Klişeler daha uzar gider ama gerçekler başka: kadınlar erkeklerin ve dünyanın yükünü taşımak zorunda ve siyasette güçlü var olabilmek için zaman, para, eğitim, güç gibi son derece kritik gıdalardan mahrum bırakıldığı için böyle. Bu gerçek ya hiç görülmediği ya da görülse bile bu kadar yükün bir tanesi bile dostça bir yaklaşım ile paylaşılmadığı için böyle.
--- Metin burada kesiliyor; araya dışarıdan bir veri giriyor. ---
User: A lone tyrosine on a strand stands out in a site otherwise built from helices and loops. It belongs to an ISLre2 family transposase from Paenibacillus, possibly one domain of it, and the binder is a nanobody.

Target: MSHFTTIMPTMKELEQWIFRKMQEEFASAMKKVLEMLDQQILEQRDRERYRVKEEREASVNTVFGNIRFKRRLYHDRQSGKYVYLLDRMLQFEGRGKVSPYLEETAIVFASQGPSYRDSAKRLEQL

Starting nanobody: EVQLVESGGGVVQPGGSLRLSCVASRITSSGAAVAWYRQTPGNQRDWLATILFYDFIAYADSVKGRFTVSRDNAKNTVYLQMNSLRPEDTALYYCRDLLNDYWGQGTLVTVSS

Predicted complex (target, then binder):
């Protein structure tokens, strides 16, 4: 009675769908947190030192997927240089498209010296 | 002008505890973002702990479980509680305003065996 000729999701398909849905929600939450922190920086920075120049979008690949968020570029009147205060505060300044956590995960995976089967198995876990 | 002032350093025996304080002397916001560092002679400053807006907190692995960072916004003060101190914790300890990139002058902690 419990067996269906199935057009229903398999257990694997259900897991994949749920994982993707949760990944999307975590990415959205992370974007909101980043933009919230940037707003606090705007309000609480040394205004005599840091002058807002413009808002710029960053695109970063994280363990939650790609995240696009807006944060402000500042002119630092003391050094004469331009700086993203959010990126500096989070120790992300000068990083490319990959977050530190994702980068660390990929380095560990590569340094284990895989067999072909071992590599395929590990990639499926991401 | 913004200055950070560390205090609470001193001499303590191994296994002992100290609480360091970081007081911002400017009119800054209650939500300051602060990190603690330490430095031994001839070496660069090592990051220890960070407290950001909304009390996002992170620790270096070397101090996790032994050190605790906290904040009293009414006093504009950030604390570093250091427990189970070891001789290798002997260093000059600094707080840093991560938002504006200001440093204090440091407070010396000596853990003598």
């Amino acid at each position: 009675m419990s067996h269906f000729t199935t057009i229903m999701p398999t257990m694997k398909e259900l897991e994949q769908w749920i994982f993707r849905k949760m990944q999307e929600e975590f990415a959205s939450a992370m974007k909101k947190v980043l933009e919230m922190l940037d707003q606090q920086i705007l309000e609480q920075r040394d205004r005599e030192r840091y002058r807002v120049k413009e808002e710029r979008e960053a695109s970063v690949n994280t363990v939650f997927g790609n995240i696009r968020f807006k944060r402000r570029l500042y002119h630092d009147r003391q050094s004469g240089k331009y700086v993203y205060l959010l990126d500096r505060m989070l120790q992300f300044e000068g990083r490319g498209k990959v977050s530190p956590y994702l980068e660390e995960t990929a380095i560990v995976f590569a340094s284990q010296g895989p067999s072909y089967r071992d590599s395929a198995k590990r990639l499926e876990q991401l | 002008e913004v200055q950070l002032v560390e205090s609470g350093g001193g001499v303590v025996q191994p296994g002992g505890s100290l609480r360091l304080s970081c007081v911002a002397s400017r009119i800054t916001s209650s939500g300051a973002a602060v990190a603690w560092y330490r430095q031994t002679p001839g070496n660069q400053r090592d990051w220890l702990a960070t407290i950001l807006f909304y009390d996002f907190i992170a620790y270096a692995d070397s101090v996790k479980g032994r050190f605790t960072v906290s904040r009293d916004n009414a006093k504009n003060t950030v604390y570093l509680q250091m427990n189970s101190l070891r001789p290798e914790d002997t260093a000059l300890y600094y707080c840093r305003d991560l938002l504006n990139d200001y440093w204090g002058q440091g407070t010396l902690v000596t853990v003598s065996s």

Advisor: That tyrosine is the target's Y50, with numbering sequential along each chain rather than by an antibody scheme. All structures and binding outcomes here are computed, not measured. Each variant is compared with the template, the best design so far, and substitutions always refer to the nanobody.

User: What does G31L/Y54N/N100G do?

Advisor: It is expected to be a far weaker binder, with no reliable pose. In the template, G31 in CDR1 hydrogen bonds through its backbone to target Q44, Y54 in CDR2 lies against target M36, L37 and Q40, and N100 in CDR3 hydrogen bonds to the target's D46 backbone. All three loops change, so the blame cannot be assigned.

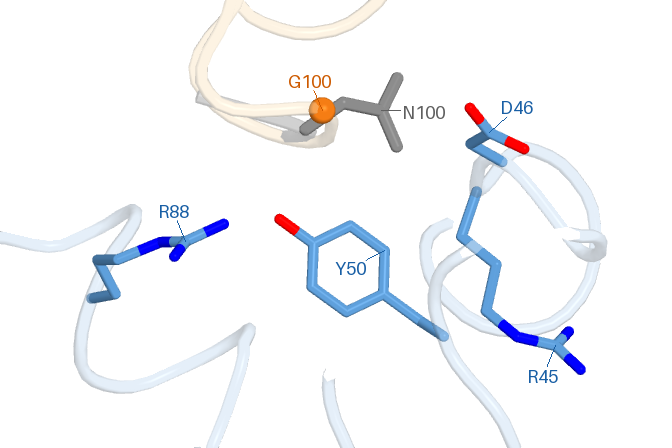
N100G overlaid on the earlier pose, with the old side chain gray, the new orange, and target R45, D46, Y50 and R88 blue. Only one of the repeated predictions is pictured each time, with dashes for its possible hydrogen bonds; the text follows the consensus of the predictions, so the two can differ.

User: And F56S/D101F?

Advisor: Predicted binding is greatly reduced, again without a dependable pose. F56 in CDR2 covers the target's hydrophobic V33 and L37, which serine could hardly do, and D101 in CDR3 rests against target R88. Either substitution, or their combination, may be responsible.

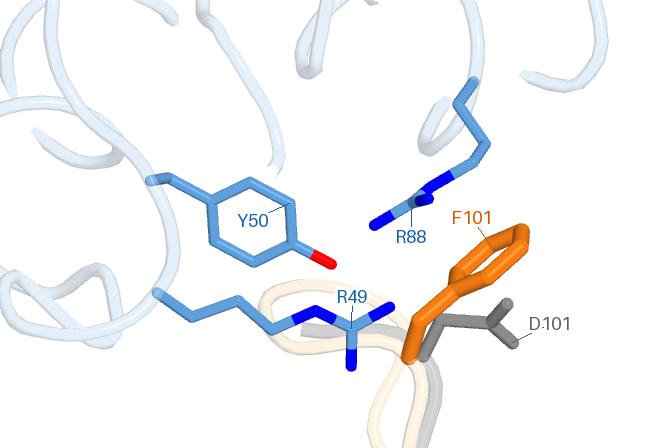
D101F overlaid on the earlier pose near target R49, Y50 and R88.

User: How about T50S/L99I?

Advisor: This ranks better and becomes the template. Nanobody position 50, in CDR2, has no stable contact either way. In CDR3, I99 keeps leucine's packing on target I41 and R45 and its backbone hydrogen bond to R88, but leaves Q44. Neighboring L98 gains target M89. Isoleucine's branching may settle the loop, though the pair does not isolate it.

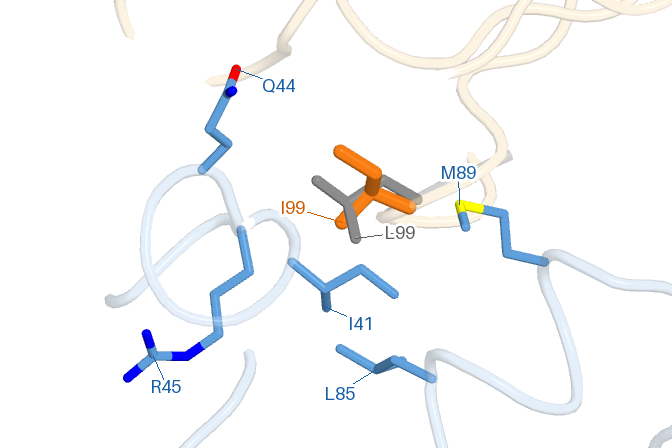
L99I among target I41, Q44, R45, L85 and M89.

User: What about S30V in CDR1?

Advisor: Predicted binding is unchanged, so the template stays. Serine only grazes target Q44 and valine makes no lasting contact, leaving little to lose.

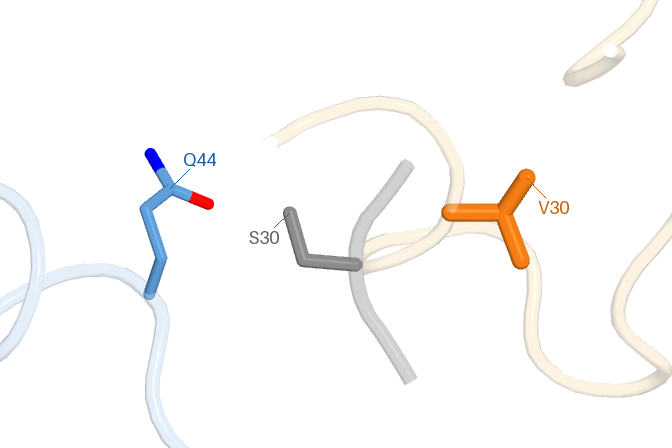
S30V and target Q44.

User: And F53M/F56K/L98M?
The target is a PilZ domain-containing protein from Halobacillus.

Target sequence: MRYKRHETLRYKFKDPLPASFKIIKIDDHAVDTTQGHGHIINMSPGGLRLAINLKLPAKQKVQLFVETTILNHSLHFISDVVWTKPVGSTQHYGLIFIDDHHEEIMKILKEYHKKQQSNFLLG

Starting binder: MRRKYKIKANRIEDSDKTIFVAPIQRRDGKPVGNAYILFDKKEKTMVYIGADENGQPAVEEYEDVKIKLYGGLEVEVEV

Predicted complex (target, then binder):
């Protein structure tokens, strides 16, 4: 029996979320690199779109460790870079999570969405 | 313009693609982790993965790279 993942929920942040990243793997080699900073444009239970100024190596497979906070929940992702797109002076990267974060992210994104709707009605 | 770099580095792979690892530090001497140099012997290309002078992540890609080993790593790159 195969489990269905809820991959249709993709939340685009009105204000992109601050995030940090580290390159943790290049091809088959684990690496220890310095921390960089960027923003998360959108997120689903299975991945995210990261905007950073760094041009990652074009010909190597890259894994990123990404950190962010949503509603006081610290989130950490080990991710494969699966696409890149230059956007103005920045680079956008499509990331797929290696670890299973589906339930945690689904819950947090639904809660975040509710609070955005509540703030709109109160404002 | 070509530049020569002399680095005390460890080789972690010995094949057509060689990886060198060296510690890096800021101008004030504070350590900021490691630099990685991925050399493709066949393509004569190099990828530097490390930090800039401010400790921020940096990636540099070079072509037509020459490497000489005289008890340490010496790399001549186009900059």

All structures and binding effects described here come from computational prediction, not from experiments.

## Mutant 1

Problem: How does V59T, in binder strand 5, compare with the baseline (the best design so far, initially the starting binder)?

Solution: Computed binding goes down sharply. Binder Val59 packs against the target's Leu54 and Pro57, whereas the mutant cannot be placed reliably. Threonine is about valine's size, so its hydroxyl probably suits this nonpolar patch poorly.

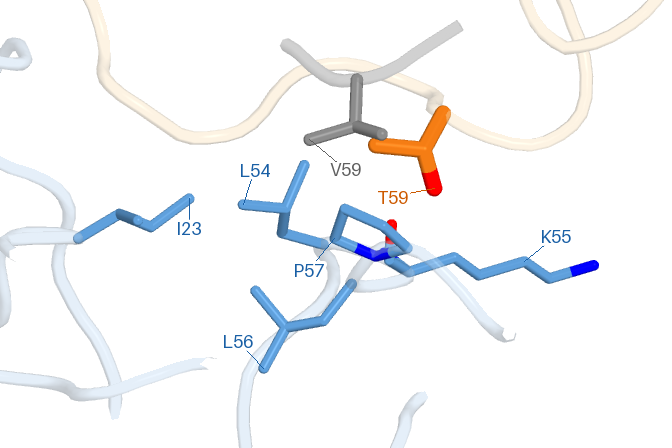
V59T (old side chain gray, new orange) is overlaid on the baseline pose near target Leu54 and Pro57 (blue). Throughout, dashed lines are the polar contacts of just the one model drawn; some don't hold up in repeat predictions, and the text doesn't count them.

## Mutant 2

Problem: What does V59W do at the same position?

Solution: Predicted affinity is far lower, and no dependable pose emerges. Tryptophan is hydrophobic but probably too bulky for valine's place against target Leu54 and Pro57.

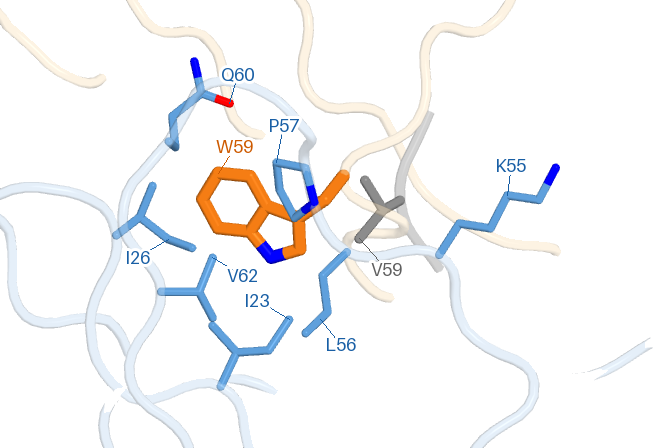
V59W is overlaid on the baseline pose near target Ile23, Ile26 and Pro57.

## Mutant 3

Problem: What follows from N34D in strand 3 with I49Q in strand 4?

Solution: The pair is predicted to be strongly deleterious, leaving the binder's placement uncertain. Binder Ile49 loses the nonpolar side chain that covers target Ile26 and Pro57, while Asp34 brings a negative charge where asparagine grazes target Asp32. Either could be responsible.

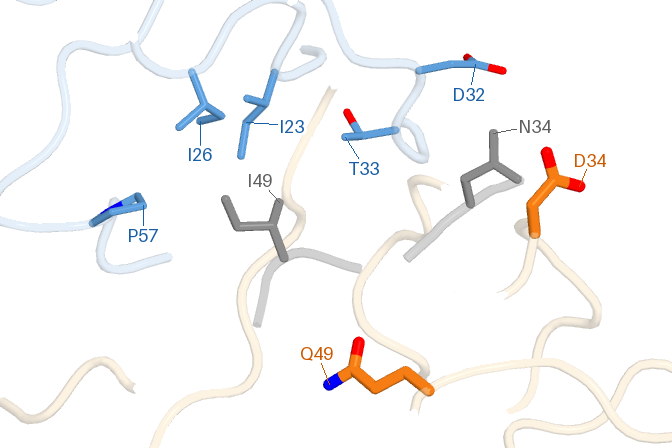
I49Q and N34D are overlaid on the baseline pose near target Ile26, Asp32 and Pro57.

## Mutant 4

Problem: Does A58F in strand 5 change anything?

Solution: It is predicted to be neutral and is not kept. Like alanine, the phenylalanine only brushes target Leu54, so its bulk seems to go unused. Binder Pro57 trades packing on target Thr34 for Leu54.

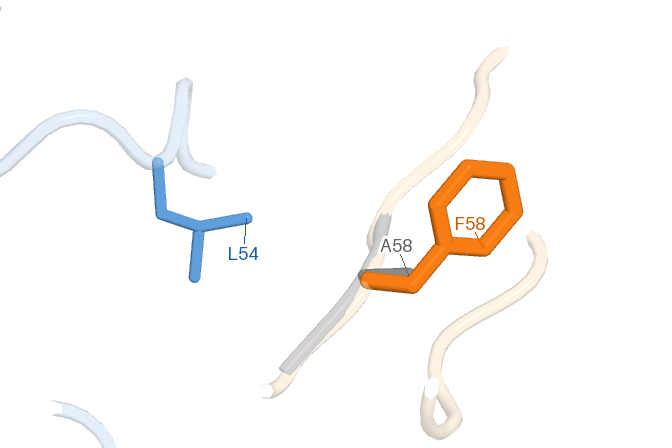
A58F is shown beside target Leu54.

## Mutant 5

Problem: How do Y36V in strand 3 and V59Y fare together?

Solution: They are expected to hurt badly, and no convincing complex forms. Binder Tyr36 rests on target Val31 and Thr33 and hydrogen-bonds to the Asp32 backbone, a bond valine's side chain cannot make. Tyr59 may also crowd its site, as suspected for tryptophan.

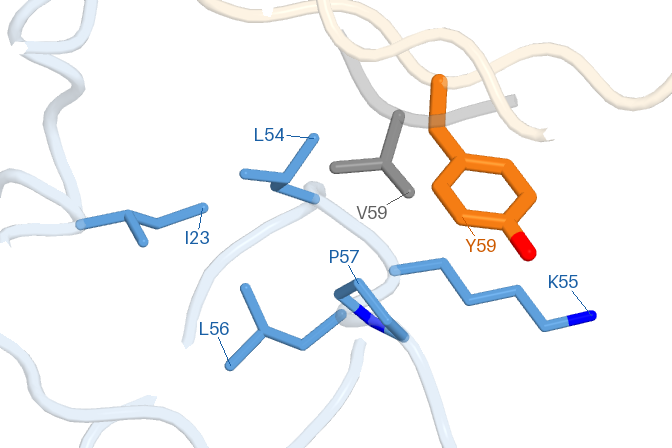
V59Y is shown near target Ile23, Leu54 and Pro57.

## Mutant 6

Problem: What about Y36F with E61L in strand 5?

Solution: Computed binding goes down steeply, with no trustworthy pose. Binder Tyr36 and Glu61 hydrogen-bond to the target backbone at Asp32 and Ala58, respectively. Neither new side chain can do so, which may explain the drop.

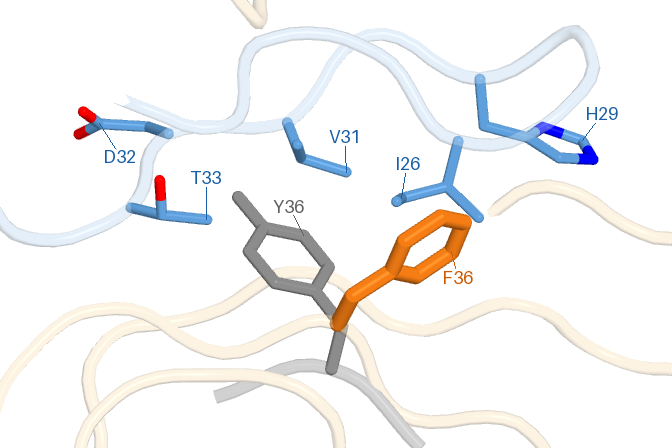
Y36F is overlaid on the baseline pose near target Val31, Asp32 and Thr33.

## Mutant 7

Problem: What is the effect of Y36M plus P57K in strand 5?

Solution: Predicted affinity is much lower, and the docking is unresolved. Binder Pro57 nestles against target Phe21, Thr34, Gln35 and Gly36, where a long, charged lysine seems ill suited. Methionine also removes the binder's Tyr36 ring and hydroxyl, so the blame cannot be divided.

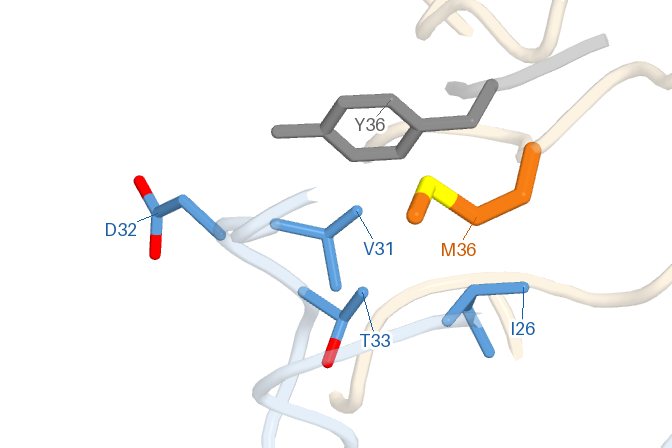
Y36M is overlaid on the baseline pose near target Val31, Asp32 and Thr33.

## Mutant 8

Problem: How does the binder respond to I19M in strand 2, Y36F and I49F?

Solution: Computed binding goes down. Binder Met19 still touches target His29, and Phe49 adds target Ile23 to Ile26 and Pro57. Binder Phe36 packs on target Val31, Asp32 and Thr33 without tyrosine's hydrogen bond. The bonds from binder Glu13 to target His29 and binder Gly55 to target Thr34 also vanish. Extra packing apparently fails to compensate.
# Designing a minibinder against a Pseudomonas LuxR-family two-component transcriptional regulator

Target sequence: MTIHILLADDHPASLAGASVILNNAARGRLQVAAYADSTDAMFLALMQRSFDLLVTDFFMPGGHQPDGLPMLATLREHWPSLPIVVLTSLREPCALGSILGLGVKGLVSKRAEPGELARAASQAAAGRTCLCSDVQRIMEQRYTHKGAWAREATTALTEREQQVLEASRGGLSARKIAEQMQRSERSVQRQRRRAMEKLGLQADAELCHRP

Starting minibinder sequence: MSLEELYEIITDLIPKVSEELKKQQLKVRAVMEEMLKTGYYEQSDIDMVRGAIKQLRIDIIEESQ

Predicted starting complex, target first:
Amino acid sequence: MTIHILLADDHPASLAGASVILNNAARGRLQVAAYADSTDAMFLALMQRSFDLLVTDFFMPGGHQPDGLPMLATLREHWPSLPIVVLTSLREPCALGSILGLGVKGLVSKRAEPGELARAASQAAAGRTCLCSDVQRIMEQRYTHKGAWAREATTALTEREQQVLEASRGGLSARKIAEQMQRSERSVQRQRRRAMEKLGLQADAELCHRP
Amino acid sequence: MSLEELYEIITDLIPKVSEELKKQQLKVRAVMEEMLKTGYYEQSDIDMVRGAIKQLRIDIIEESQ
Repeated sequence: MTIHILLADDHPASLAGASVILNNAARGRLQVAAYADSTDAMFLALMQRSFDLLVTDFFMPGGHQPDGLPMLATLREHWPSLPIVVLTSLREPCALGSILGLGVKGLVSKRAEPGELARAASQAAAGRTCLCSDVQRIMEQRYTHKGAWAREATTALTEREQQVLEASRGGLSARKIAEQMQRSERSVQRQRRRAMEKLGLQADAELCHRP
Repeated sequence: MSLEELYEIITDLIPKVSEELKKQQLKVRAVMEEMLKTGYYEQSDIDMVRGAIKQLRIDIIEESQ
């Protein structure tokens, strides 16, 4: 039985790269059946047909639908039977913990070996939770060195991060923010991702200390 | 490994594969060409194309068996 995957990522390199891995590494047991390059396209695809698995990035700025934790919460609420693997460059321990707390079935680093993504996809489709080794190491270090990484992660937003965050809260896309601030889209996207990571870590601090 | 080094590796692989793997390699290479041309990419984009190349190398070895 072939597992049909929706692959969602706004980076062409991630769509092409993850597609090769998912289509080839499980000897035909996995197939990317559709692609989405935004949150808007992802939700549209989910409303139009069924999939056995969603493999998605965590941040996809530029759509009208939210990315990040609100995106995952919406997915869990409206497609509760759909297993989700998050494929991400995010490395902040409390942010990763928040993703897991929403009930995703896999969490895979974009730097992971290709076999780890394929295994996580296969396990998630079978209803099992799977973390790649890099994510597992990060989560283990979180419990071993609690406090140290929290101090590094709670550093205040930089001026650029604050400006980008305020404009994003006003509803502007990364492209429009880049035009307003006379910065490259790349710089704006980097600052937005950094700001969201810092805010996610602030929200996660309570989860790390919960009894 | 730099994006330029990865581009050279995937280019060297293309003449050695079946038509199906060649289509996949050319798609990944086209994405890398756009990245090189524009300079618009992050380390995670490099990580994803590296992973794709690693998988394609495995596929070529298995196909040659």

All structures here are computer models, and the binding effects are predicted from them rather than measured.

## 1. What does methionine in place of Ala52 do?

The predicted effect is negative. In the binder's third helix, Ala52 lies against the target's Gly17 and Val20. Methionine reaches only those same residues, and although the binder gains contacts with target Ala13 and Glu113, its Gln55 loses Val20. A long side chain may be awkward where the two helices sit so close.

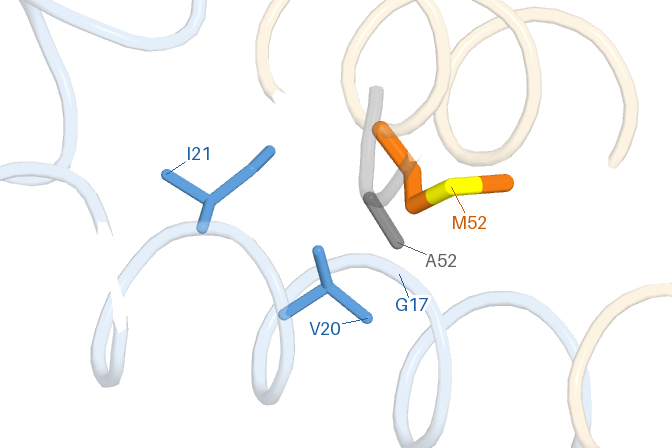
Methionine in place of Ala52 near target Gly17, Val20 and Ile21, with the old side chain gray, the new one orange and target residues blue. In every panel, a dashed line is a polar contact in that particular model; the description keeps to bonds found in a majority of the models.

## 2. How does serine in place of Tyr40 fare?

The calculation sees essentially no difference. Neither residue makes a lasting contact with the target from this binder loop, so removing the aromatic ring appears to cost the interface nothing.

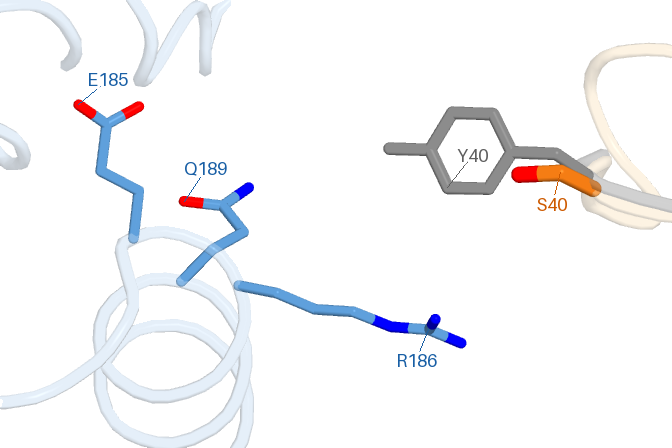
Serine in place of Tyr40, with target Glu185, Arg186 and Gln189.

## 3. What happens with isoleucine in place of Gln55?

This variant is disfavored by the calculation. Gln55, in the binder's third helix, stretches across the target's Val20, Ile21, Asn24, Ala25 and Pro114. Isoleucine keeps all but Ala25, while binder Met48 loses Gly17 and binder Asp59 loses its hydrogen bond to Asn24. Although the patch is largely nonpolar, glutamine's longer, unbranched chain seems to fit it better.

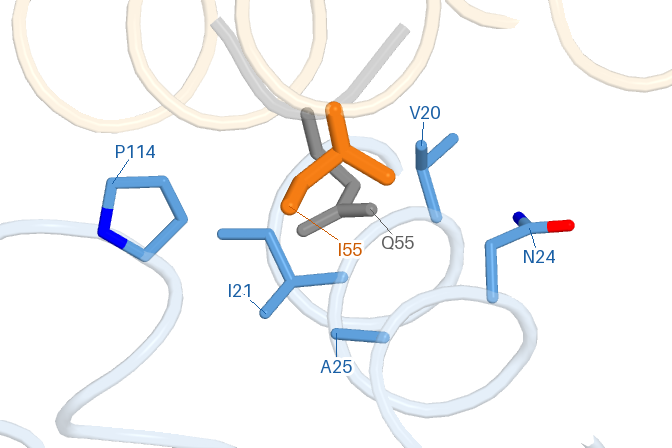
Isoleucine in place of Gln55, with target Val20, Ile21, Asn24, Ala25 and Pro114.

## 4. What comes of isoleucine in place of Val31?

Kadınların Üretimden ve Yeniden Üretimden Gelen Gücü  
Oysa kadınların elinde, erkeklerde olmayan büyük bir kuvvet var. Çalışıyorsak üretimden gelen gücümüzün, çalışmıyorsak da yine emek harcadığımız için yeniden üretimden gelen gücümüzün, erkeklerde olmayan tarihsel olarak bizim mecburen kazandığımız yeteneklerimizin; birçok işi bir arada yürütebildiğimizin ve gözü pekliğimizin farkında olalım. Mesela yüz yıl önce oldukça yasalara uygun başlayan oy hakkı mücadelemizin bir yerinde “temsil edilmeyenden vergi alınmaz” diyerek eylemler yapmışız. Sonra erkeklerin “sizi kocanız ya da babanız olarak ben temsil ediyorum, ayrıca oy kullanmanıza gerek yok, bu size yeter” düşüncesinde delicesine ısrarı bizi çok daha sert mücadelelere sürüklemiş. Bugün de tek bir erkeğin bile koltuğu bırakmayıp delicesine ısrarı devam ederse  “eşit biçimde aday gösterilmeyen kadınlar vergi vermez“ diyebiliriz. Ya da yeniden üretimden gelen gücümüzü kullanabilir, kadın grevini böyle zamanlarda da yaparak dünyayı da durdurabiliriz. Öyle ya da böyle bize yeni yollar lazım; mesafe kat etmiş ülkelerin neler yaptığına bakarsak –ki bunlar arasında sadece İskandinav ülkeleri, Avrupa ve Batı toplumları değil Uganda ve Hindistan’ı da saymak isterim- iki temel yol görünüyor: kadınların siyasi temsilde eşitliği için yasa ya da siyasi partileri içeriden değiştirmek.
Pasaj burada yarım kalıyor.